Tax Reform

Our federal tax system needs a fundamental overhaul to ensure that it works for families and businesses, and supports long-term economic growth. I have long advocated that reform of the tax code should be built around a few relatively simple principles. 

First, any changes in the code must protect poor families and the middle class. I fully support the goal of broadening the tax base and lowering rates, but it should go without saying that this process cannot result in an increase in the tax burden for lower and middle-income Americans. 

Second, tax reform must raise revenue. Our budget deficit is simply too large to be closed through spending cuts alone.
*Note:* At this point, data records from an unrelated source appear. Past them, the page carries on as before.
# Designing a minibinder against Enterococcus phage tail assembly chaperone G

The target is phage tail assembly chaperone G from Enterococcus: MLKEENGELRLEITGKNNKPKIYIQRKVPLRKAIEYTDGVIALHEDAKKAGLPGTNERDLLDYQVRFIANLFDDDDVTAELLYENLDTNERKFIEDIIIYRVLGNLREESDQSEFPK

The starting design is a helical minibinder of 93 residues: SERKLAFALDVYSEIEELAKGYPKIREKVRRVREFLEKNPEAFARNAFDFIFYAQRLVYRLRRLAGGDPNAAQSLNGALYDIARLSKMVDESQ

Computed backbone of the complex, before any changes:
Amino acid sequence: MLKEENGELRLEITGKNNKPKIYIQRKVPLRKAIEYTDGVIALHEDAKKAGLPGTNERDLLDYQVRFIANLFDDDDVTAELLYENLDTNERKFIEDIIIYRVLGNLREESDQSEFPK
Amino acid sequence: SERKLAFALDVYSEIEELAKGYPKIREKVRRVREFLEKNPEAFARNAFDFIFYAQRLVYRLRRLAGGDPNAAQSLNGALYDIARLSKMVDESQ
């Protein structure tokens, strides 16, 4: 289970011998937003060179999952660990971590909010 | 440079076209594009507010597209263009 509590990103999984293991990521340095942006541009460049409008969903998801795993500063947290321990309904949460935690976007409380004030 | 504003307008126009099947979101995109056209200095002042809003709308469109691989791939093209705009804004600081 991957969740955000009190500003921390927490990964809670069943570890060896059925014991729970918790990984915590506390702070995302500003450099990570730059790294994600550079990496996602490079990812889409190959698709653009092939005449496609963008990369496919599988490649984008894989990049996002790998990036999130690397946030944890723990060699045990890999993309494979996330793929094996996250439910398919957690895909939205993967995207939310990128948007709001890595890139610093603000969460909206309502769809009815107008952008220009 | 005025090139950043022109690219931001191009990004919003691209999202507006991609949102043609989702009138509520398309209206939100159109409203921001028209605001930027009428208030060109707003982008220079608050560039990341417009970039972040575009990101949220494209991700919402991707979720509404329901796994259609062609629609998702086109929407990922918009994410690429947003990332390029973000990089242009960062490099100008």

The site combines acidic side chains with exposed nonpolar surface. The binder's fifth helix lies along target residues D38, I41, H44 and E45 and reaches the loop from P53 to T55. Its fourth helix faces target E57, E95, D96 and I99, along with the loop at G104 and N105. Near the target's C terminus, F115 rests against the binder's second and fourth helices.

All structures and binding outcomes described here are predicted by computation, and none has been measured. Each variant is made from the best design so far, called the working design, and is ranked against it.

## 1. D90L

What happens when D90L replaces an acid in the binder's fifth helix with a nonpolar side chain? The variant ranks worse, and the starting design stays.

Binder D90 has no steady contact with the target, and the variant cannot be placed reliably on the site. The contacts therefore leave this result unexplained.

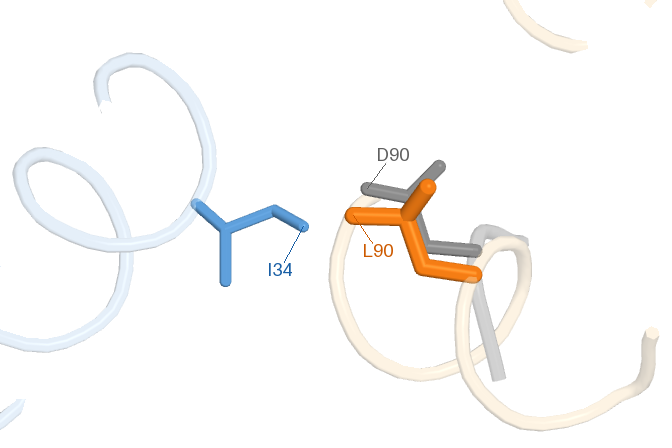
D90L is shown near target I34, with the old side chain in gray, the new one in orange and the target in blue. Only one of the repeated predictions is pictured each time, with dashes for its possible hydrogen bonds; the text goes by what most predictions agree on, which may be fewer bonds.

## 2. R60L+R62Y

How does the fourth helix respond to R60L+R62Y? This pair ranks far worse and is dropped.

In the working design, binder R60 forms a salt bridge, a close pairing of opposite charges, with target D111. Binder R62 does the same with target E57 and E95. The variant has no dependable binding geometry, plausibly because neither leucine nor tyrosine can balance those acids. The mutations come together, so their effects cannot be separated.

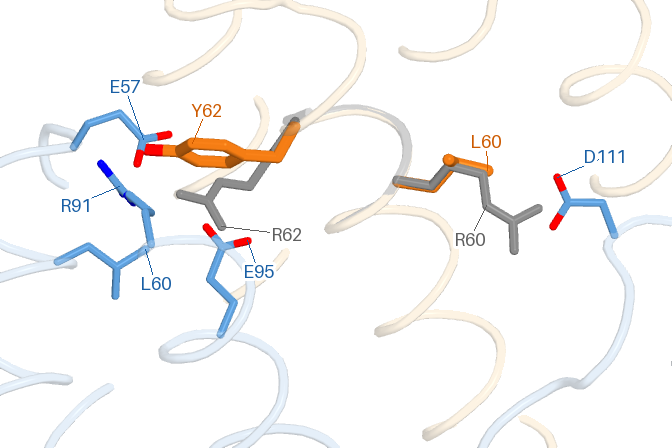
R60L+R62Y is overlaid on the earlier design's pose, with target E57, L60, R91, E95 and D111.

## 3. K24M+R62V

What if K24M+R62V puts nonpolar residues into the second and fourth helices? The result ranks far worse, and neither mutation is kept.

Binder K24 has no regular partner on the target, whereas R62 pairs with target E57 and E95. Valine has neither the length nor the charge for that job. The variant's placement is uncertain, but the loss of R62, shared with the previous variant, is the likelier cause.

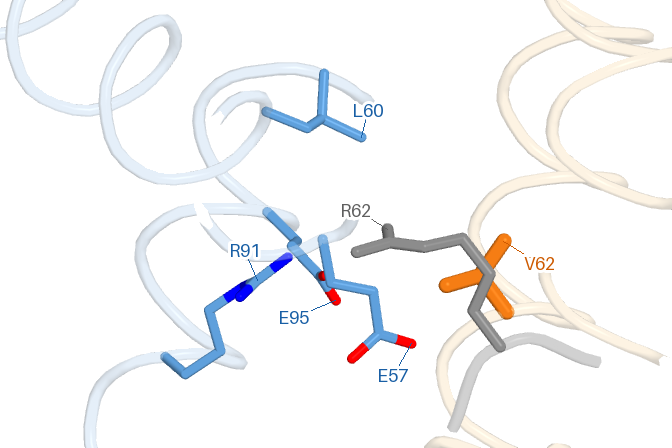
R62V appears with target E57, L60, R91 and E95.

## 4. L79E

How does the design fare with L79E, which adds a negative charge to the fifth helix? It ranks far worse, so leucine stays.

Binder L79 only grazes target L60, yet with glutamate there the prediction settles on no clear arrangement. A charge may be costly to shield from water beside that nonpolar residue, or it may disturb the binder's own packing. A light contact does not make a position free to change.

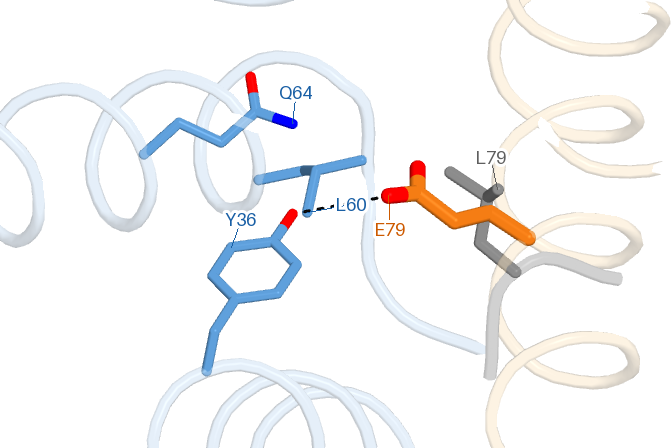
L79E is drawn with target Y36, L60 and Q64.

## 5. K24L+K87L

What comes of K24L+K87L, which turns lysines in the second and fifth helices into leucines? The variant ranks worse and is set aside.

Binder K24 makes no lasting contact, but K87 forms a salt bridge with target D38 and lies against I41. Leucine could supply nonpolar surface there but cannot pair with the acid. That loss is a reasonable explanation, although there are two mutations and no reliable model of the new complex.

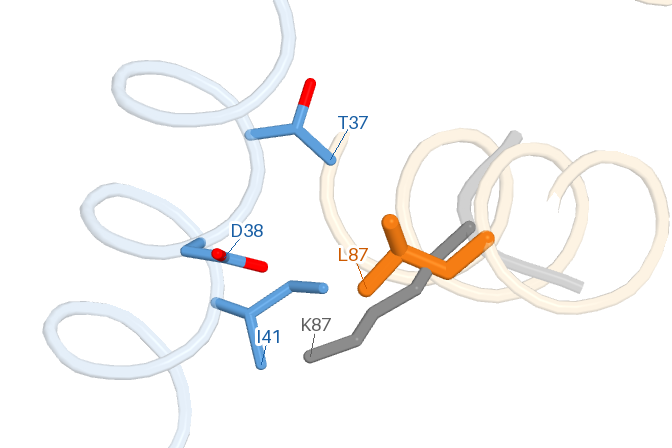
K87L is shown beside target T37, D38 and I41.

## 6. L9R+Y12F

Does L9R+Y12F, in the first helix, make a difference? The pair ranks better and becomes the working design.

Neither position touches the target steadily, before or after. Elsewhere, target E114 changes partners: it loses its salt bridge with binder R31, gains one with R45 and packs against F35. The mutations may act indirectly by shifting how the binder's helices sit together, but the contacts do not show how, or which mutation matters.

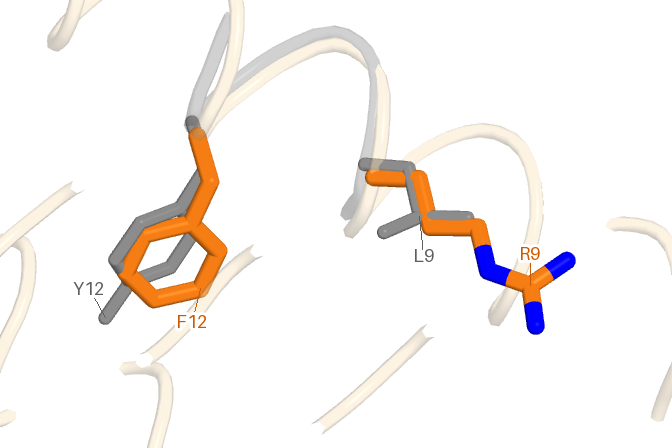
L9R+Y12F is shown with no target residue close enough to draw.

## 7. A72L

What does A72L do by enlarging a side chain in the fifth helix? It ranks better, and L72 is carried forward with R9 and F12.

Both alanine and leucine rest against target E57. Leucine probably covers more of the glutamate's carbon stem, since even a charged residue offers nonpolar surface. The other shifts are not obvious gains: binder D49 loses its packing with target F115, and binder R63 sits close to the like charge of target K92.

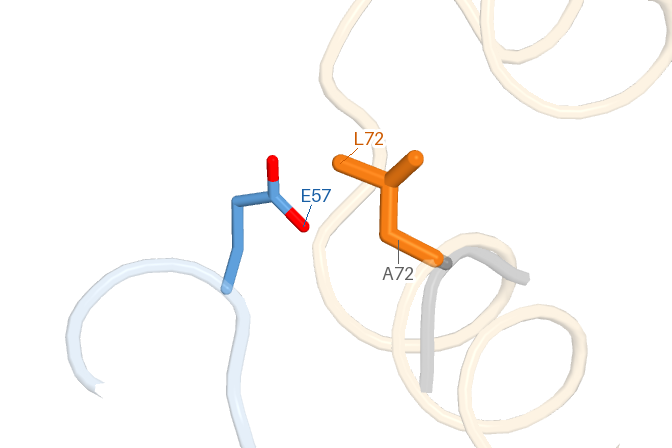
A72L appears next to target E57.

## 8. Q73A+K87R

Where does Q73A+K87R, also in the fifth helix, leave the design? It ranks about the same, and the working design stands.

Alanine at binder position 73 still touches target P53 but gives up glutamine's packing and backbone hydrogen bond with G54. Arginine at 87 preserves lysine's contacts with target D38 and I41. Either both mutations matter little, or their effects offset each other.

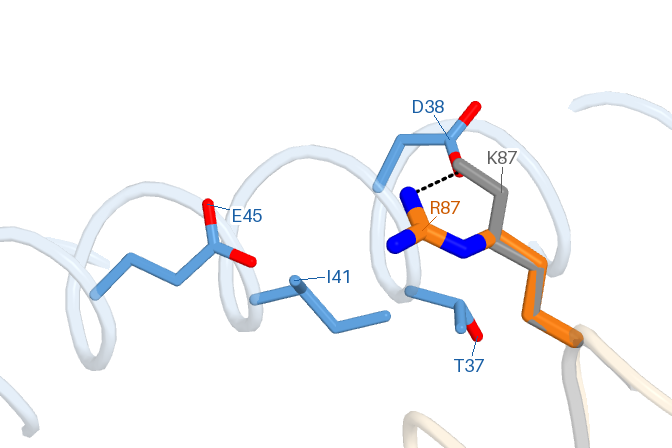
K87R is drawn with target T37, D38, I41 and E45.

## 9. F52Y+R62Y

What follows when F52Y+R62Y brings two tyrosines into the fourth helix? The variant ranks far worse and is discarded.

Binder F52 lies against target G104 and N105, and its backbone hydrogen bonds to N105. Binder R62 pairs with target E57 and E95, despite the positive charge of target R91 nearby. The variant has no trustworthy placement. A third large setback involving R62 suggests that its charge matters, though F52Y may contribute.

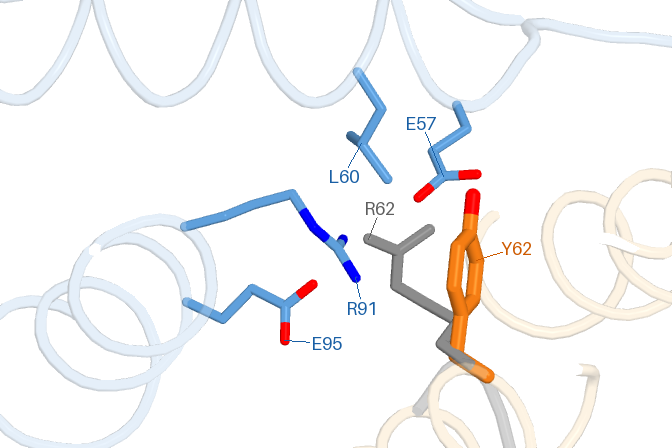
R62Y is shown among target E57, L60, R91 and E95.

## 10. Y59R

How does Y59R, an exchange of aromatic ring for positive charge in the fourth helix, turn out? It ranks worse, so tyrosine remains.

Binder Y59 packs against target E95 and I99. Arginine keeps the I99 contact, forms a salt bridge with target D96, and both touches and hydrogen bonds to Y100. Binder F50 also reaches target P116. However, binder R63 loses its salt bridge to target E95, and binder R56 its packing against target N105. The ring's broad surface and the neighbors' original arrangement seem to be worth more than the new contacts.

Republicans and Democrats, liberals and conservatives, have acknowledged the fact that without revenue as a percentage of Gross Domestic Product eclipsing the 20% mark, we can never fairly balance our budget.

Third, tax reform should simplify the code, and tax incentives that no longer serve our economic interests should be the first to go. For instance, high oil prices mean that tax breaks for production are totally unnecessary and counterproductive. Similarly, the large gap between rates on capital gains and ordinary income can no longer be justified when capital gains rates are applied equally for investment in both domestic and foreign markets.

Unfortunately, the Republican tax plan that was signed into law by the president meets none of these principles - it raises the deficit by $1.4 trillion over the next ten years, it leaves our tax code riddled with loopholes, and it is loaded with giveaways for billionaires and wealthy corporations. Meager tax breaks for middle and low-income families expire after just three years, while the giant cuts for the wealthiest Americans remain. The law also specifically hurts families in Connecticut by eliminating or capping popular deductions on state and local taxes and mortgage interest payments. Ultimately the law is a bad deal for our state.

I truly believe our tax code should be simplified and restructured in a way that gets rid of unfair loopholes and levels the playing field for workers and small businesses. Despite this setback, I will keep working toward that goal.